How to complete this task: Exact reproduction of every entry is required.

Data entries

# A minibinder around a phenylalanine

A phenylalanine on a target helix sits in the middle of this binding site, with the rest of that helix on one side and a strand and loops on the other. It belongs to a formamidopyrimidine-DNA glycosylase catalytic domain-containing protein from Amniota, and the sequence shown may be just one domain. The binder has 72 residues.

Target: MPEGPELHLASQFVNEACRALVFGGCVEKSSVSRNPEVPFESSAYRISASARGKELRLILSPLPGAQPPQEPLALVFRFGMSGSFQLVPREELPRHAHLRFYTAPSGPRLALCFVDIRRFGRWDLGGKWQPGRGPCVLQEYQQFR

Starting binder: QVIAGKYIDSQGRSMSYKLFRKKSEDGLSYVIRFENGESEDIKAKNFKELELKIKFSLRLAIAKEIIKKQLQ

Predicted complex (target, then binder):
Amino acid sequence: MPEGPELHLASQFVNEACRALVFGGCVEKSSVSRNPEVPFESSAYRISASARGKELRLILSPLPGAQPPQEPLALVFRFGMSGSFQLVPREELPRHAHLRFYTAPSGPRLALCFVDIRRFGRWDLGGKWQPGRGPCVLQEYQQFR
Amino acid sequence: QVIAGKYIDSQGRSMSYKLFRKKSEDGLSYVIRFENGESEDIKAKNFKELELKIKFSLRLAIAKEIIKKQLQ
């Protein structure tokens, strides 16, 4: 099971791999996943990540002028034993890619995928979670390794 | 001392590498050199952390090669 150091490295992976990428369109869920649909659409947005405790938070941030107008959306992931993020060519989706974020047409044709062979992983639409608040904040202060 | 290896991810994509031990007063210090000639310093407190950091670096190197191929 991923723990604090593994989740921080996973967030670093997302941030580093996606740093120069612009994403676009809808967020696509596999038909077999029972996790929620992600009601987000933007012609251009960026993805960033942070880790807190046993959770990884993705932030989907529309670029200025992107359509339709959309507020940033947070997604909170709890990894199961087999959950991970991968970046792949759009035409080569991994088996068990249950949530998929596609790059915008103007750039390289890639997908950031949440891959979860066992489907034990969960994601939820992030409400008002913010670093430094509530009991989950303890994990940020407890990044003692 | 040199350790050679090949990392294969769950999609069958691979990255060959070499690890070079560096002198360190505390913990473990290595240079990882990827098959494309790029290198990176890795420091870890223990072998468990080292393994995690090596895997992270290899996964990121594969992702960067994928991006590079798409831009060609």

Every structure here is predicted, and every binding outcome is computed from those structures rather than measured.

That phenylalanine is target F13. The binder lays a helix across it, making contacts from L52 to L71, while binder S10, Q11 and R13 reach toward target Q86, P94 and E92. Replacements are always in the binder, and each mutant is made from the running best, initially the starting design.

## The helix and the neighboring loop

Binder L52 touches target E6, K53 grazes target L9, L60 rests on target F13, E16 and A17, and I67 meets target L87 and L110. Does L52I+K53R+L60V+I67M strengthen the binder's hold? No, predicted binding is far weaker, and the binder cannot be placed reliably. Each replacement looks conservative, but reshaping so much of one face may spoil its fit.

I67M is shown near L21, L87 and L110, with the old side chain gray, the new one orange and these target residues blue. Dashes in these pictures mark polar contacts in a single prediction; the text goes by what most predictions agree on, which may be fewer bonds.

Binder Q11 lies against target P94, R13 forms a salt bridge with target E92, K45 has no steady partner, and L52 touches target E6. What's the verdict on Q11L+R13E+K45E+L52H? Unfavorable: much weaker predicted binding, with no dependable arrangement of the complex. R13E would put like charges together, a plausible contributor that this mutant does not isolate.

Solved problem:
# A minibinder around a phenylalanine

A phenylalanine on a target helix sits in the middle of this binding site, with the rest of that helix on one side and a strand and loops on the other. It belongs to a formamidopyrimidine-DNA glycosylase catalytic domain-containing protein from Amniota, and the sequence shown may be just one domain. The binder has 72 residues.

Target: MPEGPELHLASQFVNEACRALVFGGCVEKSSVSRNPEVPFESSAYRISASARGKELRLILSPLPGAQPPQEPLALVFRFGMSGSFQLVPREELPRHAHLRFYTAPSGPRLALCFVDIRRFGRWDLGGKWQPGRGPCVLQEYQQFR

Starting binder: QVIAGKYIDSQGRSMSYKLFRKKSEDGLSYVIRFENGESEDIKAKNFKELELKIKFSLRLAIAKEIIKKQLQ

Predicted complex (target, then binder):
Amino acid sequence: MPEGPELHLASQFVNEACRALVFGGCVEKSSVSRNPEVPFESSAYRISASARGKELRLILSPLPGAQPPQEPLALVFRFGMSGSFQLVPREELPRHAHLRFYTAPSGPRLALCFVDIRRFGRWDLGGKWQPGRGPCVLQEYQQFR
Amino acid sequence: QVIAGKYIDSQGRSMSYKLFRKKSEDGLSYVIRFENGESEDIKAKNFKELELKIKFSLRLAIAKEIIKKQLQ
């Protein structure tokens, strides 16, 4: 099971791999996943990540002028034993890619995928979670390794 | 001392590498050199952390090669 150091490295992976990428369109869920649909659409947005405790938070941030107008959306992931993020060519989706974020047409044709062979992983639409608040904040202060 | 290896991810994509031990007063210090000639310093407190950091670096190197191929 991923723990604090593994989740921080996973967030670093997302941030580093996606740093120069612009994403676009809808967020696509596999038909077999029972996790929620992600009601987000933007012609251009960026993805960033942070880790807190046993959770990884993705932030989907529309670029200025992107359509339709959309507020940033947070997604909170709890990894199961087999959950991970991968970046792949759009035409080569991994088996068990249950949530998929596609790059915008103007750039390289890639997908950031949440891959979860066992489907034990969960994601939820992030409400008002913010670093430094509530009991989950303890994990940020407890990044003692 | 040199350790050679090949990392294969769950999609069958691979990255060959070499690890070079560096002198360190505390913990473990290595240079990882990827098959494309790029290198990176890795420091870890223990072998468990080292393994995690090596895997992270290899996964990121594969992702960067994928991006590079798409831009060609």

Every structure here is predicted, and every binding outcome is computed from those structures rather than measured.

That phenylalanine is target F13. The binder lays a helix across it, making contacts from L52 to L71, while binder S10, Q11 and R13 reach toward target Q86, P94 and E92. Replacements are always in the binder, and each mutant is made from the running best, initially the starting design.

## The helix and the neighboring loop

Binder L52 touches target E6, K53 grazes target L9, L60 rests on target F13, E16 and A17, and I67 meets target L87 and L110. Does L52I+K53R+L60V+I67M strengthen the binder's hold? No, predicted binding is far weaker, and the binder cannot be placed reliably. Each replacement looks conservative, but reshaping so much of one face may spoil its fit.

I67M is shown near L21, L87 and L110, with the old side chain gray, the new one orange and these target residues blue. Dashes in these pictures mark polar contacts in a single prediction; the text goes by what most predictions agree on, which may be fewer bonds.

Binder Q11 lies against target P94, R13 forms a salt bridge with target E92, K45 has no steady partner, and L52 touches target E6. What's the verdict on Q11L+R13E+K45E+L52H? Unfavorable: much weaker predicted binding, with no dependable arrangement of the complex. R13E would put like charges together, a plausible contributor that this mutant does not isolate.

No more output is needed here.